● **Exercise**: In the data, extract each line that holds the string "reached".
****************************************
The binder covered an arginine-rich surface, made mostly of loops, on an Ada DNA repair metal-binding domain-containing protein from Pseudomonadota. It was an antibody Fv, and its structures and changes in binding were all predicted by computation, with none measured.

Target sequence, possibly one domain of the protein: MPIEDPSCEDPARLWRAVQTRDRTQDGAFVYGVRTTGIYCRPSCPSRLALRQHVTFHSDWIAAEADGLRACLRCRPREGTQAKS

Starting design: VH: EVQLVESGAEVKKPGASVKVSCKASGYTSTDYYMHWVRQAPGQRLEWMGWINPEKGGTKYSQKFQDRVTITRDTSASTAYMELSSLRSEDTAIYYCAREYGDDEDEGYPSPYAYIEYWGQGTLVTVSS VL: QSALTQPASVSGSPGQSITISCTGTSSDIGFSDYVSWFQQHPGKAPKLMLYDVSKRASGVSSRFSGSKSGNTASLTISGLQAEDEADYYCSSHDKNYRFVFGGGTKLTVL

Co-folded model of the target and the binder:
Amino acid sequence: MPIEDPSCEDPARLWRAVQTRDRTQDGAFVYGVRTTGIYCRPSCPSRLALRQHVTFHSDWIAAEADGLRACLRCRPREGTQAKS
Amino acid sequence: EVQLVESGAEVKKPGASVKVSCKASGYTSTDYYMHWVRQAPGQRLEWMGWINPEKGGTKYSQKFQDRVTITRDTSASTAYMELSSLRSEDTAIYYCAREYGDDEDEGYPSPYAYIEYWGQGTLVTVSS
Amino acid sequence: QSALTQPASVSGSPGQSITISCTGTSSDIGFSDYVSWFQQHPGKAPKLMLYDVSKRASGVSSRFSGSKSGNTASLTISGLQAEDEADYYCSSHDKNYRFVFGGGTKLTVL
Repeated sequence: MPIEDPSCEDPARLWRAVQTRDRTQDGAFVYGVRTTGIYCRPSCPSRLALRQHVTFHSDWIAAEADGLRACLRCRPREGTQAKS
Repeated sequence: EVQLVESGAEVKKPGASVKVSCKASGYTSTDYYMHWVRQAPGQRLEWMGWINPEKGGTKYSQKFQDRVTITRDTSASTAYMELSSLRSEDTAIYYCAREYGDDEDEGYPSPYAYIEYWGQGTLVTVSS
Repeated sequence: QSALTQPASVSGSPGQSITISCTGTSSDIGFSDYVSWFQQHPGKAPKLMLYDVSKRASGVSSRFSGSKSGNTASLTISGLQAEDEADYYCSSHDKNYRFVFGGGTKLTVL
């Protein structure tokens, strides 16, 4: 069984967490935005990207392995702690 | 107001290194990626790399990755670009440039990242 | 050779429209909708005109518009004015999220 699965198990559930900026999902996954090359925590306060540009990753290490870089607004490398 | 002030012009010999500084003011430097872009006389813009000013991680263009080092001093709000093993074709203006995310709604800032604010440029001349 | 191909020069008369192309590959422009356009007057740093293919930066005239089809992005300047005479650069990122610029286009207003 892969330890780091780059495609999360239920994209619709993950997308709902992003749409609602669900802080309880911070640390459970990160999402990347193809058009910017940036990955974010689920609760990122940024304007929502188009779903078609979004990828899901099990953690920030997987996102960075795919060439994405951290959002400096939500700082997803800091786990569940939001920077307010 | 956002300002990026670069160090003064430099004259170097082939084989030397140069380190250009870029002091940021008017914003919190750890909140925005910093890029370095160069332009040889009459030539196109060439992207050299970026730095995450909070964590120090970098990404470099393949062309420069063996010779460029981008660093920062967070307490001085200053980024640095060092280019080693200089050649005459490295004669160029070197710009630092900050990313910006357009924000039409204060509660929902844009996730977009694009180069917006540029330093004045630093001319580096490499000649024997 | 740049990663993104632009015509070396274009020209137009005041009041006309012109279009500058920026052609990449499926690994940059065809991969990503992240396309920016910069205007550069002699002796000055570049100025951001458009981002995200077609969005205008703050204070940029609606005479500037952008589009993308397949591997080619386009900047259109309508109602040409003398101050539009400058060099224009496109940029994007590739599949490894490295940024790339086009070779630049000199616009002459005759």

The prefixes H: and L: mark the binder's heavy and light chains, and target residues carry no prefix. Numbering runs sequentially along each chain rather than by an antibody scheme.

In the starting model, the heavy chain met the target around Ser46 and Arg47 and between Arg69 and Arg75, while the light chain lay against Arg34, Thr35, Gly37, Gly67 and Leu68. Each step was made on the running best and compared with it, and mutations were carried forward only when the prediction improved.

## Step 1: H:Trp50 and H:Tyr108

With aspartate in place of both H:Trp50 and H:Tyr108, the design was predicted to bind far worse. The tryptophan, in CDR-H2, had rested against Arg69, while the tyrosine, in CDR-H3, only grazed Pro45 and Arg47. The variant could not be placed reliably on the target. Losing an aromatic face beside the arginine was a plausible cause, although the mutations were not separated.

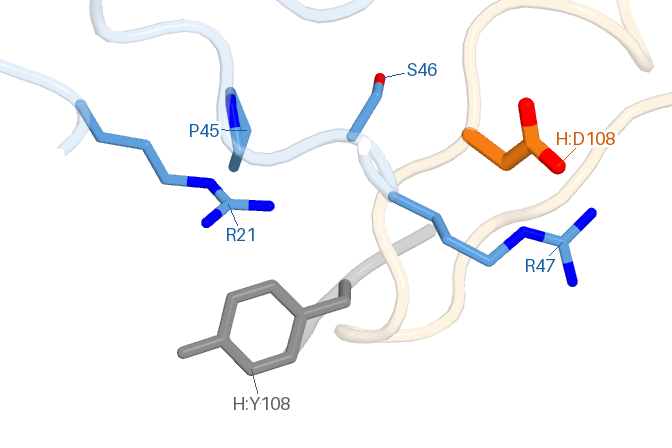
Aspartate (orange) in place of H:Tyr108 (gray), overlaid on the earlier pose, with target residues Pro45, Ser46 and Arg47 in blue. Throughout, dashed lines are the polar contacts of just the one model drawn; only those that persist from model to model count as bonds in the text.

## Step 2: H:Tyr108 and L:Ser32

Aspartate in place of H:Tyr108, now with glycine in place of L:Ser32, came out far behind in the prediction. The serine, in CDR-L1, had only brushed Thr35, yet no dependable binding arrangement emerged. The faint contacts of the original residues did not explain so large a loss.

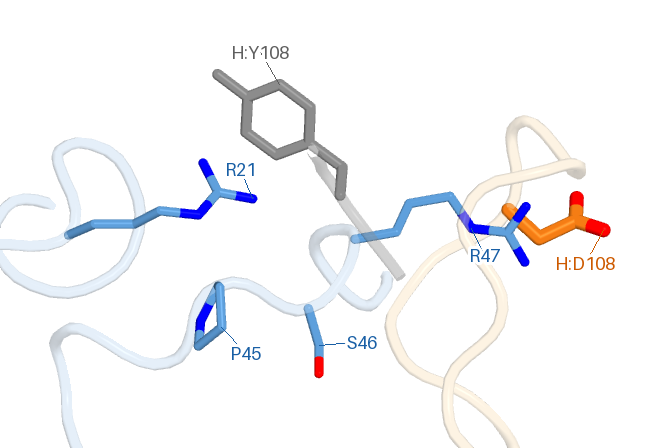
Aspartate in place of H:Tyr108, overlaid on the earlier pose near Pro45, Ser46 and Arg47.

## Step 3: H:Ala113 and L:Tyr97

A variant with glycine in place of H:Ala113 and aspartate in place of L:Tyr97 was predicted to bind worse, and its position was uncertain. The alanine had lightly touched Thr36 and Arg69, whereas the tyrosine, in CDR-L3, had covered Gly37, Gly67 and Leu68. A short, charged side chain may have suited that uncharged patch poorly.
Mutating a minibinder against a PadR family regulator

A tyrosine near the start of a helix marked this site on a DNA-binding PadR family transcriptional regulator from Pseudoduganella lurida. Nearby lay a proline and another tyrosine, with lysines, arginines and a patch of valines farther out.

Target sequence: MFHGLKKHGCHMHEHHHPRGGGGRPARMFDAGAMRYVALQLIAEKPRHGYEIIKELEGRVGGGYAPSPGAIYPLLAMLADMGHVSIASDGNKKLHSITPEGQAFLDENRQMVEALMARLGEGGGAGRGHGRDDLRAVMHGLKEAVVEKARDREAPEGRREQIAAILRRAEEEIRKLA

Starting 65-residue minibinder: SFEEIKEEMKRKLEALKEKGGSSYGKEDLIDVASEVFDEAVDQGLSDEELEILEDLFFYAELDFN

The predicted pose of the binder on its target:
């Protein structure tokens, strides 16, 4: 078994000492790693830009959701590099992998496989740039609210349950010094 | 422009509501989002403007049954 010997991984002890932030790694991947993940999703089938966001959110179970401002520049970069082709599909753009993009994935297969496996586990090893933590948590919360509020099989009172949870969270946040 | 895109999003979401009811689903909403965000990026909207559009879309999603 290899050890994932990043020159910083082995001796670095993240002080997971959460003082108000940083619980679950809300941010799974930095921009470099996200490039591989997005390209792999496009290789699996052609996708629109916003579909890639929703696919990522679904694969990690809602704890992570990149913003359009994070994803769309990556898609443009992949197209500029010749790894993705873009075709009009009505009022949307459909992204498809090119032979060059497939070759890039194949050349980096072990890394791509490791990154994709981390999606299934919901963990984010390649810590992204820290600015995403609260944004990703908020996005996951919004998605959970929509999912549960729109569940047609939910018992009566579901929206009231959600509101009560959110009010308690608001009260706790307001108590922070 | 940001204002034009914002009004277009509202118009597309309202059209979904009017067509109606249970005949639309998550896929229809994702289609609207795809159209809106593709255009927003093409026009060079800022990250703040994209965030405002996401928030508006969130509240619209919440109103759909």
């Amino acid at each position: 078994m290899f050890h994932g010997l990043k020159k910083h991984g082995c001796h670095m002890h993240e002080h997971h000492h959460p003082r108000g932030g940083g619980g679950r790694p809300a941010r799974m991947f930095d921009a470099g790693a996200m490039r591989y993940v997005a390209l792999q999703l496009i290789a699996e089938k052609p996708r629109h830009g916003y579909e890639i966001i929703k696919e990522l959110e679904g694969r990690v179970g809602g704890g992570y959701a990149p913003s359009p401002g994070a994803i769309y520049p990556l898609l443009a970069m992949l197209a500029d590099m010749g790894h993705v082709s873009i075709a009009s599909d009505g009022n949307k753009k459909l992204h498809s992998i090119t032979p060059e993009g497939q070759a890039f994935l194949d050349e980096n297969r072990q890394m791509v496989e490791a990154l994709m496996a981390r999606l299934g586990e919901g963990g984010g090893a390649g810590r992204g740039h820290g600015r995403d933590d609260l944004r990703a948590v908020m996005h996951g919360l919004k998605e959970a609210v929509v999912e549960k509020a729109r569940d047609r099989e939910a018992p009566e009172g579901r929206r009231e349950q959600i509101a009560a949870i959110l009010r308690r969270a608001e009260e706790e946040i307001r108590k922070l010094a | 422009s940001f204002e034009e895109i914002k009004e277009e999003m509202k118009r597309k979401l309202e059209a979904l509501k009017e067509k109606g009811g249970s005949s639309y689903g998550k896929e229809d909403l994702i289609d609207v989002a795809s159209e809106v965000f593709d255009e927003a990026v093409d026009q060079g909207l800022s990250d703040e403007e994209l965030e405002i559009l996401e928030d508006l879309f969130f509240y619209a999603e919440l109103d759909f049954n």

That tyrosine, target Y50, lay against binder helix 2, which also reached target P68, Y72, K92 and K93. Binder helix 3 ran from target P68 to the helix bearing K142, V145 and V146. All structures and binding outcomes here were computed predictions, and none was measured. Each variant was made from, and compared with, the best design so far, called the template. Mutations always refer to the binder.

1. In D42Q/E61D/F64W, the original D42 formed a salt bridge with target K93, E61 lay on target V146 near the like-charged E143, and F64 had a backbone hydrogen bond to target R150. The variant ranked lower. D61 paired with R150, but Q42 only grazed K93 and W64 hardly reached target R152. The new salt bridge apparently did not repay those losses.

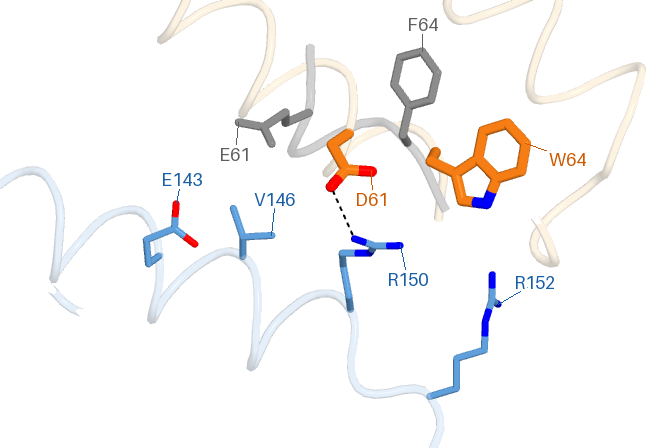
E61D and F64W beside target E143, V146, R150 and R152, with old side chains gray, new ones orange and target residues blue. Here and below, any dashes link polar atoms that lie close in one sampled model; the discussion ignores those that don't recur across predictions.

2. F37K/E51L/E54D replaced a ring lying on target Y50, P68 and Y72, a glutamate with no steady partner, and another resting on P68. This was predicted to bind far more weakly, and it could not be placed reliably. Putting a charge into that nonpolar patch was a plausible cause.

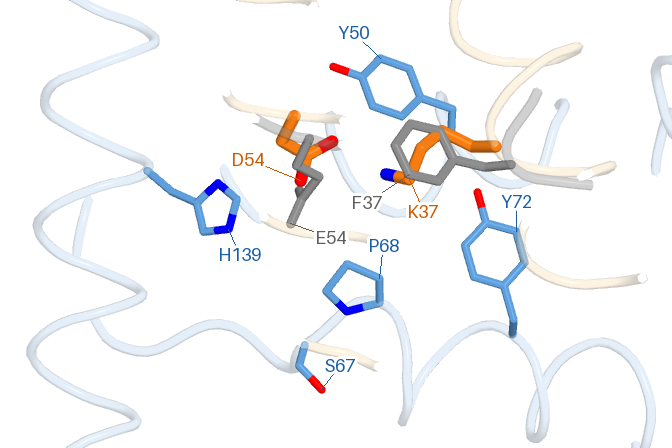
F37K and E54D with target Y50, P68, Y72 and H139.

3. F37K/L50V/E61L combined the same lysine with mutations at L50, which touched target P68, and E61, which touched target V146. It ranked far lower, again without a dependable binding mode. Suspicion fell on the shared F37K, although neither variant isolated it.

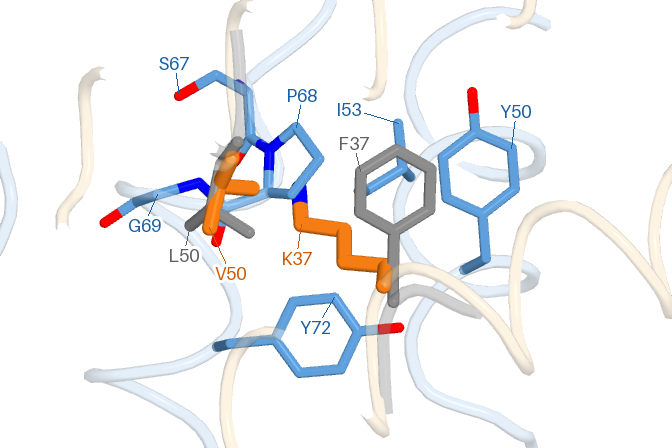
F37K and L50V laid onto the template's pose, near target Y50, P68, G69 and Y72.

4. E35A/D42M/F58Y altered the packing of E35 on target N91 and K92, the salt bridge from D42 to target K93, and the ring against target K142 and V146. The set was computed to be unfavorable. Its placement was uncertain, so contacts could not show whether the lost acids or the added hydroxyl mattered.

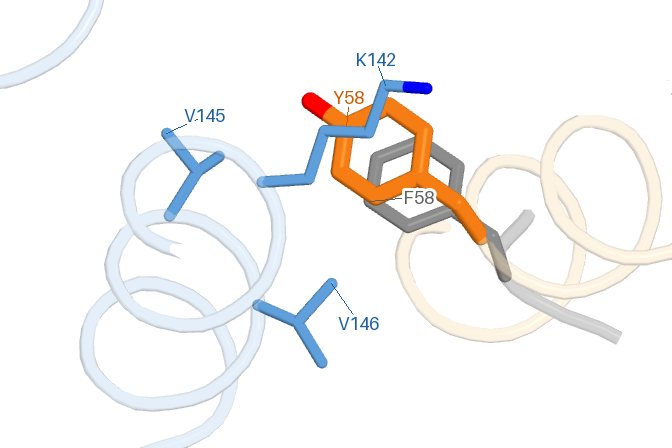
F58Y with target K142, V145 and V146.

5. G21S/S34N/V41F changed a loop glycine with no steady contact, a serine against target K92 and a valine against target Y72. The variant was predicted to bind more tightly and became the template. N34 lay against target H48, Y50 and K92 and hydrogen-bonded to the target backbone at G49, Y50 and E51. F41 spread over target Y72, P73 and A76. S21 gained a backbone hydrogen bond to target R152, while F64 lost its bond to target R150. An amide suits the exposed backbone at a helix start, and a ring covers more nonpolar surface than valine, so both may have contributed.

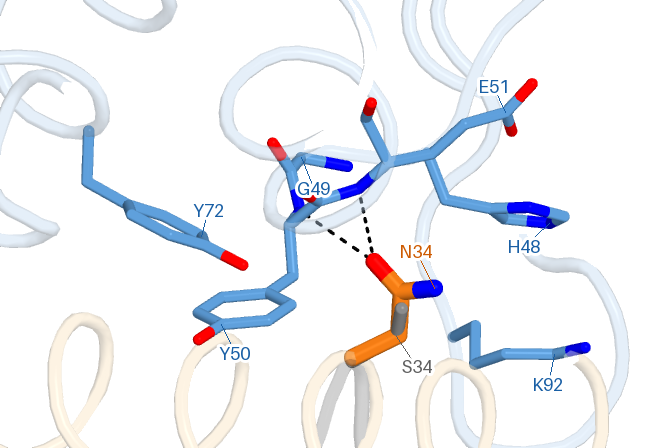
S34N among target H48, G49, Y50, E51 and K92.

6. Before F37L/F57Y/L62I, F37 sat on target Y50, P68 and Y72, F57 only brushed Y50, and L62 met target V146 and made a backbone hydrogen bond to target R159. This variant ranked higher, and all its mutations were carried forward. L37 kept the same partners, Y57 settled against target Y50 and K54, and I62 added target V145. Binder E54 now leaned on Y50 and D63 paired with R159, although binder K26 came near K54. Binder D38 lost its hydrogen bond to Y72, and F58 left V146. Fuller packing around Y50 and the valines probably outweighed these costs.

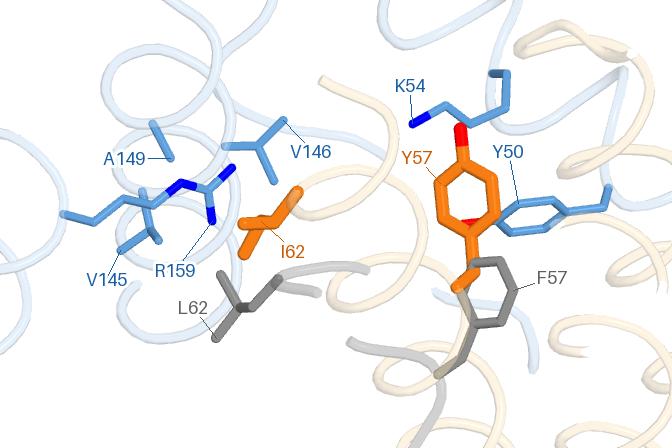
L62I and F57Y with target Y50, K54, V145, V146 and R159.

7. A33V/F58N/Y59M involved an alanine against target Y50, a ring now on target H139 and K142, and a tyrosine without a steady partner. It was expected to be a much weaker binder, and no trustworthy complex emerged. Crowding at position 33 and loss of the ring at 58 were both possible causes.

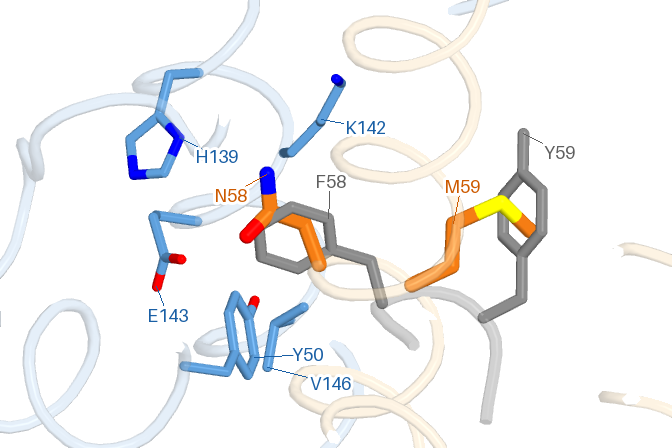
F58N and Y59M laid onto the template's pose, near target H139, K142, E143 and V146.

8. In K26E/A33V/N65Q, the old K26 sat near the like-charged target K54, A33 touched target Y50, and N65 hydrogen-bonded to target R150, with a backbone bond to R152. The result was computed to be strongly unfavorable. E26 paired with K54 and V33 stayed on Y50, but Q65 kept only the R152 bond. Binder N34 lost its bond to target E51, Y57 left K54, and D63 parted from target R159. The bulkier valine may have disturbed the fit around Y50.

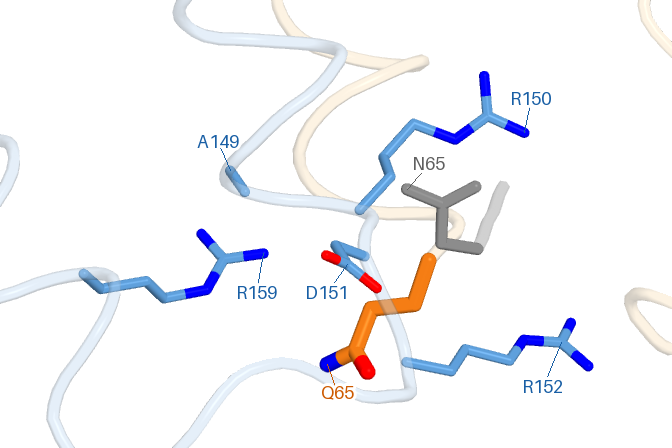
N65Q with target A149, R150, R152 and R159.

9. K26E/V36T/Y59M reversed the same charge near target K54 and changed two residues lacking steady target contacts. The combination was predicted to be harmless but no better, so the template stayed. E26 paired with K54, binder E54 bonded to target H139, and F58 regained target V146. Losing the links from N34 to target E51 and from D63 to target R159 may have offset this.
****************************************
● **Exercise output**:
That tyrosine, target Y50, lay against binder helix 2, which also reached target P68, Y72, K92 and K93. Binder helix 3 ran from target P68 to the helix bearing K142, V145 and V146. All structures and binding outcomes here were computed predictions, and none was measured. Each variant was made from, and compared with, the best design so far, called the template. Mutations always refer to the binder.
1. In D42Q/E61D/F64W, the original D42 formed a salt bridge with target K93, E61 lay on target V146 near the like-charged E143, and F64 had a backbone hydrogen bond to target R150. The variant ranked lower. D61 paired with R150, but Q42 only grazed K93 and W64 hardly reached target R152. The new salt bridge apparently did not repay those losses.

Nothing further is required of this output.